兵匪反扑的同时,绅匪和惯匪也闻风而动。大地主私设的护庄队、滞留山里的麻匪、被特务收买的流氓,迅速结盟。短短两月,全省公开活动的土匪约九万,横跨平乐、宜山、玉林、梧州、柳州等五大专区。最危险的时候,宜山一县八百余乡镇,一度有过半再度落入匪手。
1950年2月,四野广西军区奉中央军委电令,抽调十四万人实施分区围剿。作战纲领一条显眼:堵山口、守要道、破骨干、瓦解群众误投。可是,山高林密,天气闷湿,部队初来乍到,道路生疏,效果并不理想。仅2月至3月初,战斗减员就超过三千。
匪首的残忍震惊了指战员。玉林西南一带发生骇人惨案:三名运输员被破腹挖心,三十七岁的女区长被轮番侮辱后,匪徒竟用木棍刺穿子宫。目击者只留下六字:“哭声都撕裂”。这种骇人听闻的手段,目的只有一个——吓退群众,逼他们为匪供给粮草。
同年3月下旬,四野参谋部将河南剿匪经验整理成《桂剿要点》,核心思路是:兵在山外,群众在山内;先打通交通线,再层层挤压。4月,45军主攻平乐、贵港重镇,以小团体包围战拖住各股匪徒,让主力顺铁路、公路向纵深蚕食。一个半月里,九万余名匪徒被歼灭,广西地图上第一次出现大面积净区。
可问题很快暴露。抓得多,审得慢;打得快,建政迟。由于没来得及发动群众,一些“真土匪”和被胁迫的普通百姓被混为一谈。6月底,中央南方局下达批评电:广西剿匪“只顾打山头,未顾打思想”。接电后,广西省委不得不把剿匪与土改合并进行。
1950年10月,朝鲜局势陡变,国内外空气骤紧。毛泽东接连两封电报发到南宁,要求“速剿速建,不留尾巴”。10月15日,第二阶段“重点进剿”打响。剿匪部队分四路:桂南、桂北、桂西北、瑶山。
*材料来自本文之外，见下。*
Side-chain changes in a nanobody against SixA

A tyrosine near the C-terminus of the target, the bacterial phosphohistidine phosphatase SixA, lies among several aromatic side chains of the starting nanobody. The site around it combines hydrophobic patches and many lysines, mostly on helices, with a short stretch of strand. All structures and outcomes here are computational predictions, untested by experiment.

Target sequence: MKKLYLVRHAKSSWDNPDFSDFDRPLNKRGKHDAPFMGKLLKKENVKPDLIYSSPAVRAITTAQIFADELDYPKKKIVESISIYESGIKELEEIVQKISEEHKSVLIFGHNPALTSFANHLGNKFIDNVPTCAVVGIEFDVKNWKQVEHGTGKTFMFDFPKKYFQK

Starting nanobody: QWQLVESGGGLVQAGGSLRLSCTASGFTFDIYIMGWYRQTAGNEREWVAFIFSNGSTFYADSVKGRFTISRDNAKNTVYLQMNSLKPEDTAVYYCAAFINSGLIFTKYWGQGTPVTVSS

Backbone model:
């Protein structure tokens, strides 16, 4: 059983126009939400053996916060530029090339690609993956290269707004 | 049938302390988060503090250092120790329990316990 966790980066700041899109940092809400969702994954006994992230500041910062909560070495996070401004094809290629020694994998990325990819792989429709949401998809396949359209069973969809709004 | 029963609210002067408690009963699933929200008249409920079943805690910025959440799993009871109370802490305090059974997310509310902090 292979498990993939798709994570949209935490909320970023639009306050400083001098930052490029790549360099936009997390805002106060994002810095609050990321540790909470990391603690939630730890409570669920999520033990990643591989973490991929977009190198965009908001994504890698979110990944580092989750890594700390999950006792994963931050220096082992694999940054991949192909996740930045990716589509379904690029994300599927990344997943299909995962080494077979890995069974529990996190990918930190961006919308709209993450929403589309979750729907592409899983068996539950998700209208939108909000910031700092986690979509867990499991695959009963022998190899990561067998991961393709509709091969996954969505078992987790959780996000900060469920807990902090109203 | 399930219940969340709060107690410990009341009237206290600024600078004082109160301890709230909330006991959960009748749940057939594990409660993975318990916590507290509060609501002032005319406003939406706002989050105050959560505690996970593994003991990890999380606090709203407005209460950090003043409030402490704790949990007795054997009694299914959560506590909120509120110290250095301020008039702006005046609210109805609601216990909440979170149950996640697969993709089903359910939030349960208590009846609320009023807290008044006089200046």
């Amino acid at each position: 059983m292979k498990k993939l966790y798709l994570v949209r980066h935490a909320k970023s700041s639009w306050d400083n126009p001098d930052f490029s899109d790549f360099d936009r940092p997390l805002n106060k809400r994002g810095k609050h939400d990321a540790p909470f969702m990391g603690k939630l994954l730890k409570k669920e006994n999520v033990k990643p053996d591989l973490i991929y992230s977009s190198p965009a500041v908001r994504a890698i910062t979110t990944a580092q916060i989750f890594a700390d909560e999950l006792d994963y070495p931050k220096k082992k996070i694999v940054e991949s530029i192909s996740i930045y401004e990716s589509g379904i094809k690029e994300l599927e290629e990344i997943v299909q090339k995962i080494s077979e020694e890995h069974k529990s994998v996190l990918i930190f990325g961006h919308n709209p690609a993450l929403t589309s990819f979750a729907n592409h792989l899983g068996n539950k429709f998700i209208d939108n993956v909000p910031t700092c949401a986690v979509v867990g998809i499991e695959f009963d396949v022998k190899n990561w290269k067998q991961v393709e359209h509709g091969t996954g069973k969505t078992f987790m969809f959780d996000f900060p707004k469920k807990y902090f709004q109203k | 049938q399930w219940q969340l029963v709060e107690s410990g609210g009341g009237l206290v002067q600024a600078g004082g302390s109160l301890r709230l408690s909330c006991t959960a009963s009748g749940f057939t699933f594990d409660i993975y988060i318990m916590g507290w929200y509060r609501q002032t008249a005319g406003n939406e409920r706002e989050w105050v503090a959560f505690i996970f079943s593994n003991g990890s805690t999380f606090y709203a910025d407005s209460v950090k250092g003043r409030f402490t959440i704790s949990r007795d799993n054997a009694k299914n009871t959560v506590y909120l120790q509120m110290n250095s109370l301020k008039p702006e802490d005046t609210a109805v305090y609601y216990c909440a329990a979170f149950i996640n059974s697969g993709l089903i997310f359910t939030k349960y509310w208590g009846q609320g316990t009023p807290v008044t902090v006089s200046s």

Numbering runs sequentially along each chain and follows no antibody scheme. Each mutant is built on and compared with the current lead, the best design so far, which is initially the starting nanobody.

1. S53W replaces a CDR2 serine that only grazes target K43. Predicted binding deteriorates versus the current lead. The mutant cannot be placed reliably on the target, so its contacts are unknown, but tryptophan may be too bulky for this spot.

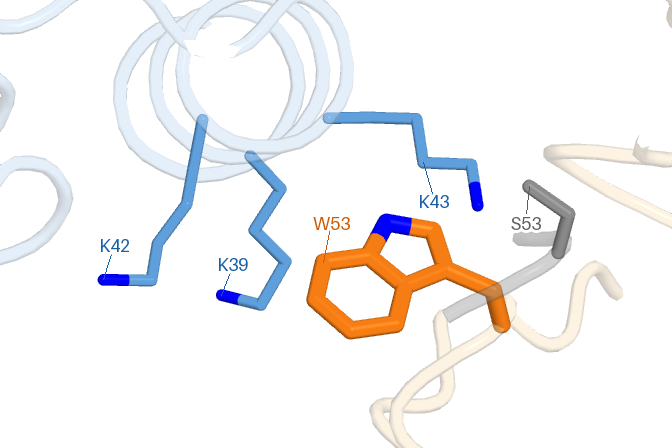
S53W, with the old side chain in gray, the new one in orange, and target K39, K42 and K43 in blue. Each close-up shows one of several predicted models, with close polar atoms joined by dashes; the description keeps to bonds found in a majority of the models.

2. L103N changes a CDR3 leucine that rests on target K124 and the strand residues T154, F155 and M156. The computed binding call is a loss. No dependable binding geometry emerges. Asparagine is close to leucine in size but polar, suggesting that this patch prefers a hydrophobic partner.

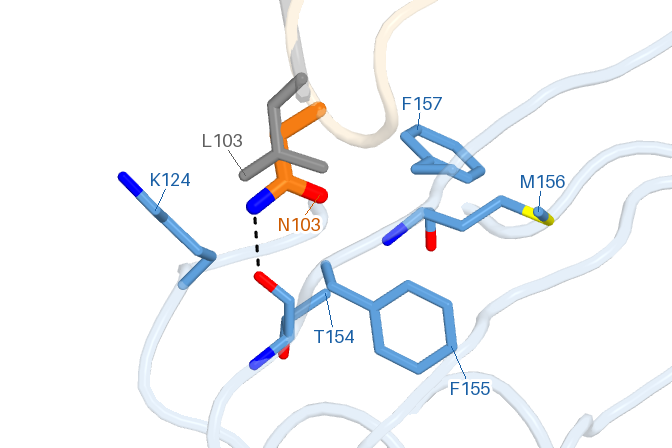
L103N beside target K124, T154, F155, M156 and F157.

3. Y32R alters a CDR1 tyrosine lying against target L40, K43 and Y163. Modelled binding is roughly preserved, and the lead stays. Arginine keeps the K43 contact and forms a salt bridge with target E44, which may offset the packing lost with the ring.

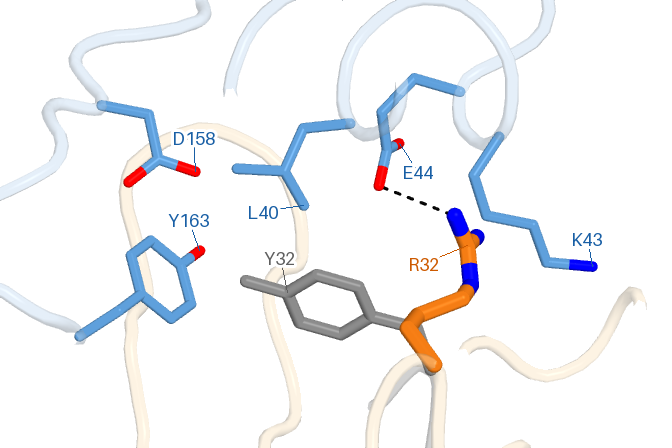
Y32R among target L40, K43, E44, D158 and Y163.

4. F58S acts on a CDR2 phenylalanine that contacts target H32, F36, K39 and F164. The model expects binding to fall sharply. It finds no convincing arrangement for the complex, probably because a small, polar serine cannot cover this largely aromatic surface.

各路采取“三日合围、五日清山、七日稳控”节奏,以乡为单位建联防,干部连夜编造“简易土语广播”,把政策喊进深山。
有意思的是,四野在桂林南郊试点群众“反包围”。民兵打前站,穿草鞋、挑竹筐,边搜边劝,一周就让七十多名匪徒自首。一个名叫潘添福的枪手,交械后说:“原以为共产党见人就杀,想不到先给饭,再给药。”这种心理战,比单纯硬拼有效得多。
到1950年12月底,平乐、田东、贵县等17个完成土地改革的县再度被扫清,歼敌逾九万。四野指战员戏称“桂南不下雨”,其实是说匪患少了,夜里终于能睡囤房不用轮番警戒。遗憾的是,深山里的残匪仍然狡猾,靠走私盐巴、鸦片度日,留下一颗颗钉子。
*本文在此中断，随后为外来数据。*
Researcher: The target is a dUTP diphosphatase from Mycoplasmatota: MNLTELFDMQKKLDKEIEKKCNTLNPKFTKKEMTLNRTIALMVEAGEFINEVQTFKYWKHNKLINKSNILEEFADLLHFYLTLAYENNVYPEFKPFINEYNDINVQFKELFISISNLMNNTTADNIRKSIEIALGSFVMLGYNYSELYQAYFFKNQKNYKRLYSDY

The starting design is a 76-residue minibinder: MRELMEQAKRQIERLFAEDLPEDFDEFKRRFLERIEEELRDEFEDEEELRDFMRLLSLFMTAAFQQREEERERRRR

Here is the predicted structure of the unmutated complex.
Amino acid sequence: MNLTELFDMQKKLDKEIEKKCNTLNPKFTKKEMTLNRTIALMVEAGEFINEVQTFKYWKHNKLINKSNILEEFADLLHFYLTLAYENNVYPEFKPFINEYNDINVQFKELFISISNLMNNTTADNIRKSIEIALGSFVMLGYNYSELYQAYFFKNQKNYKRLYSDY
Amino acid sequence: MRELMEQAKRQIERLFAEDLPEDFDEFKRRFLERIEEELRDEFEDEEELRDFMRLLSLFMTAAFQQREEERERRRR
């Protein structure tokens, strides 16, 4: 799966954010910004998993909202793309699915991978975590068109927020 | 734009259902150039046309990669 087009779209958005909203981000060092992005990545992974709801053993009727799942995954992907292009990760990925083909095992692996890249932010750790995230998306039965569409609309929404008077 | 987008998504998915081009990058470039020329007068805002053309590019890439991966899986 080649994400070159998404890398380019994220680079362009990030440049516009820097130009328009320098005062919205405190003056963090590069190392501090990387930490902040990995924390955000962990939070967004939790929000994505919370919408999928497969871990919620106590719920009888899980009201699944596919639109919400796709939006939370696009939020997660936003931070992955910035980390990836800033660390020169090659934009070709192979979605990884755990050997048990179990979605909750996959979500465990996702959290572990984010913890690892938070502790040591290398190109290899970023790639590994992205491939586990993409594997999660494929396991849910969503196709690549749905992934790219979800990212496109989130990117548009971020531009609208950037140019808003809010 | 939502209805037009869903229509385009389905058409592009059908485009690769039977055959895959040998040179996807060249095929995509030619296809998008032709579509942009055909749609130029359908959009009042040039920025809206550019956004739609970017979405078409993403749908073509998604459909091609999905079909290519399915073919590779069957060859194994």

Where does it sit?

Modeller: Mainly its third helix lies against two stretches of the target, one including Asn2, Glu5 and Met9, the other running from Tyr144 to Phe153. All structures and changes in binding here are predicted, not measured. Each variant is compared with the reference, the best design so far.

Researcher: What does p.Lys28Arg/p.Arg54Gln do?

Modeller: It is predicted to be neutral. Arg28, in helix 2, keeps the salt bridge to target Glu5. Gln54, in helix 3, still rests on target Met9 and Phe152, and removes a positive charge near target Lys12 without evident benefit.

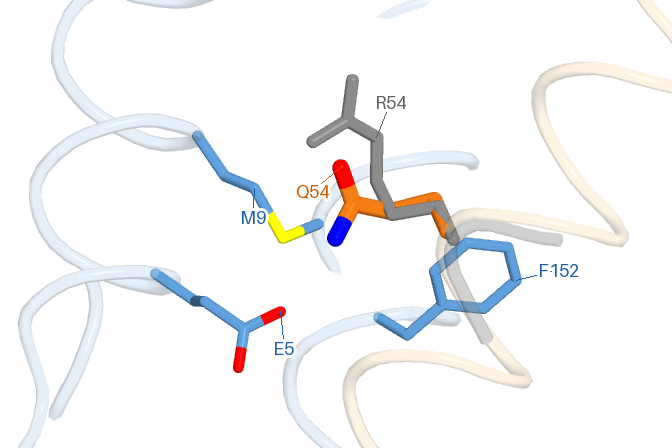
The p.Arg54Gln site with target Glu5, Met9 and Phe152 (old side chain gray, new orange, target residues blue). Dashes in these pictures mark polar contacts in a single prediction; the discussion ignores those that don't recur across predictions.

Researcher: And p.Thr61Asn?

1951年3月,叶剑英、陶铸抵达广西,提议“以山治山”。办法简单却见效:在瑶山、十万大山、融水等深山地带设置三十余个“剿匪基地县”,让曾参加过剿匪的老兵转为民兵,常年驻点,自织自给。四野留下两个团作机动队,一旦发现大股活动,立即合击。
第三阶段行动自1951年6月启动。两个月后,桂东南顽匪首脑莫汉章被捕,桂西北“平乐王”区凤梧伏诛。顽匪失主脑,四散各地。7月下旬,广西军区报告:三百三十七个县镇全部复设人民政权,交通线日夜畅通,全省枪支减存率达百分之八十五。
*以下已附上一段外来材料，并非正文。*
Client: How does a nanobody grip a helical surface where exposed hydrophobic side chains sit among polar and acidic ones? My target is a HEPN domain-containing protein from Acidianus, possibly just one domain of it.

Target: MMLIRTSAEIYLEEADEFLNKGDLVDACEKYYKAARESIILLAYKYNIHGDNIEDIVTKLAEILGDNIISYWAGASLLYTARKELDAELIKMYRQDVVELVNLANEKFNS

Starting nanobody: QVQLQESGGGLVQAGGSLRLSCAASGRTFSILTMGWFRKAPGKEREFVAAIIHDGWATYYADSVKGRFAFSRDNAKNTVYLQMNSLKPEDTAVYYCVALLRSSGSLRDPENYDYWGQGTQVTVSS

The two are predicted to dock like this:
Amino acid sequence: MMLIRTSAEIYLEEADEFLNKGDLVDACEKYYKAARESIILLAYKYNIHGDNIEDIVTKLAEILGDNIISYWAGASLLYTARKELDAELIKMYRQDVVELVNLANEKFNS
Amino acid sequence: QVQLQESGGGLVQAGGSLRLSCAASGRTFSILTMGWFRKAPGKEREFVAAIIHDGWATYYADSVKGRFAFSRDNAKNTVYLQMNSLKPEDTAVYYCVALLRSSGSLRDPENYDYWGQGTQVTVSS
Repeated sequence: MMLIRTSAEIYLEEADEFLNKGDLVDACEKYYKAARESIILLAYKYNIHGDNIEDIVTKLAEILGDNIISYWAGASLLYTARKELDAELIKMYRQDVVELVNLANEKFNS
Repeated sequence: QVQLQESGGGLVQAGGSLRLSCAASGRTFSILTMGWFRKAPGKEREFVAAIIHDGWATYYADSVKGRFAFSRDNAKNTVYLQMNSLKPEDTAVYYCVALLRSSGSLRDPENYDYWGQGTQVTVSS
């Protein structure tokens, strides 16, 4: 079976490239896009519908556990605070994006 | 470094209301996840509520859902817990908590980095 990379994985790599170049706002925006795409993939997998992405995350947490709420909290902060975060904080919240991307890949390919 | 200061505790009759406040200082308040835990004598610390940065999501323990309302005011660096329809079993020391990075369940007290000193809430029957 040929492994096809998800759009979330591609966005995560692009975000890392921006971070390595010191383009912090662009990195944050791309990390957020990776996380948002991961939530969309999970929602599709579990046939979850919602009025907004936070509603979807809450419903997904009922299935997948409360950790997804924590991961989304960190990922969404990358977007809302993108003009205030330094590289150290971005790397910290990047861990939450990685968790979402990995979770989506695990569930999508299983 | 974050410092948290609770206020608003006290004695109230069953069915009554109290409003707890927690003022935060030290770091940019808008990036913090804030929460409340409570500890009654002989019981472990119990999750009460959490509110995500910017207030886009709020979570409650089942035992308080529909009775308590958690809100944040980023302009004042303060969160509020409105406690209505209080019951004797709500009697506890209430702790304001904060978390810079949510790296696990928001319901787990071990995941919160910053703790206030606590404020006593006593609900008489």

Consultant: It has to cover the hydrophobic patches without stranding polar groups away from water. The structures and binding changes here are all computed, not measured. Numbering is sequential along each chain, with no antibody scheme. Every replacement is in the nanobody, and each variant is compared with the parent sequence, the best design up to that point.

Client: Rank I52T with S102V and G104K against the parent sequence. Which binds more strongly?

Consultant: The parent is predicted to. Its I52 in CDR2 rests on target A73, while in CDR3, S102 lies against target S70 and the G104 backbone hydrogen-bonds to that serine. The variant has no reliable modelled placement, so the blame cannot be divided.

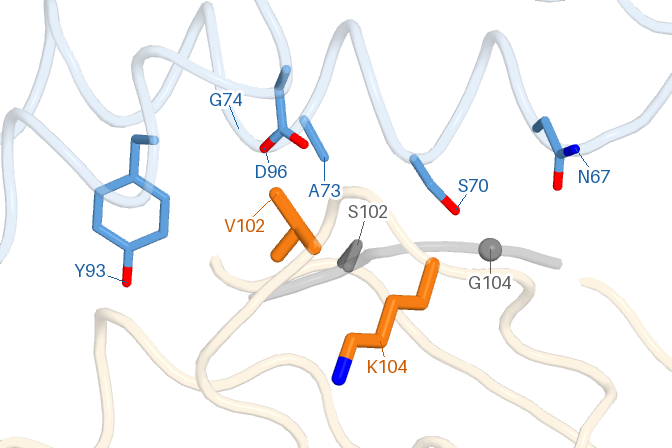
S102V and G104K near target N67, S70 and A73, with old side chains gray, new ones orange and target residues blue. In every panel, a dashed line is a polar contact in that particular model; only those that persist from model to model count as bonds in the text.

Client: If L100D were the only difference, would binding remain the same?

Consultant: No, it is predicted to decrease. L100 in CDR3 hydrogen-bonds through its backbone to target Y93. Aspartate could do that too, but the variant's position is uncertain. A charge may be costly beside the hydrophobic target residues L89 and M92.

北京方面收到捷报。毛泽东与朱德联名的嘉奖电报指出:广西剿匪“军事与政治配合得当,群众路线贯彻始终,值得全国借鉴”。广西军区趁热打铁,派工作队入瑶山展开普法、扩边贸易,以彻底切断反动武装复燃的土壤。
至1951年10月,广西省内登记投诚、被捕以及战斗歼灭的匪徒共三万九千余人,扣押枪支七万把,迫击炮四百门,各类弹药无法计数;缴获和销毁的鸦片原膏高达八百余斤。漫长一年半,大山终于安静下来。
有人问,为何广西必须“速剿”?答案写在那片山岭:不肃清匪患,交通不畅,物资进不去,援朝前线就缺粮;政权不稳,群众不安,生产恢复就打折扣。剿的是匪,保的是新生政权,也是数千万普通百姓的安宁。
匪首们残留的暴行至今仍让人心惊,但剿匪过程同样提醒后人——枪杆子只是手段,群众才是根本。当年的四野官兵,不仅靠冲锋陷阵,更借千家万户的锅灶、木船、简易哨卡,织起一张严密而温暖的网。山城的夜明亮了,嘹亮号角也终归落在了稻田与学堂之间。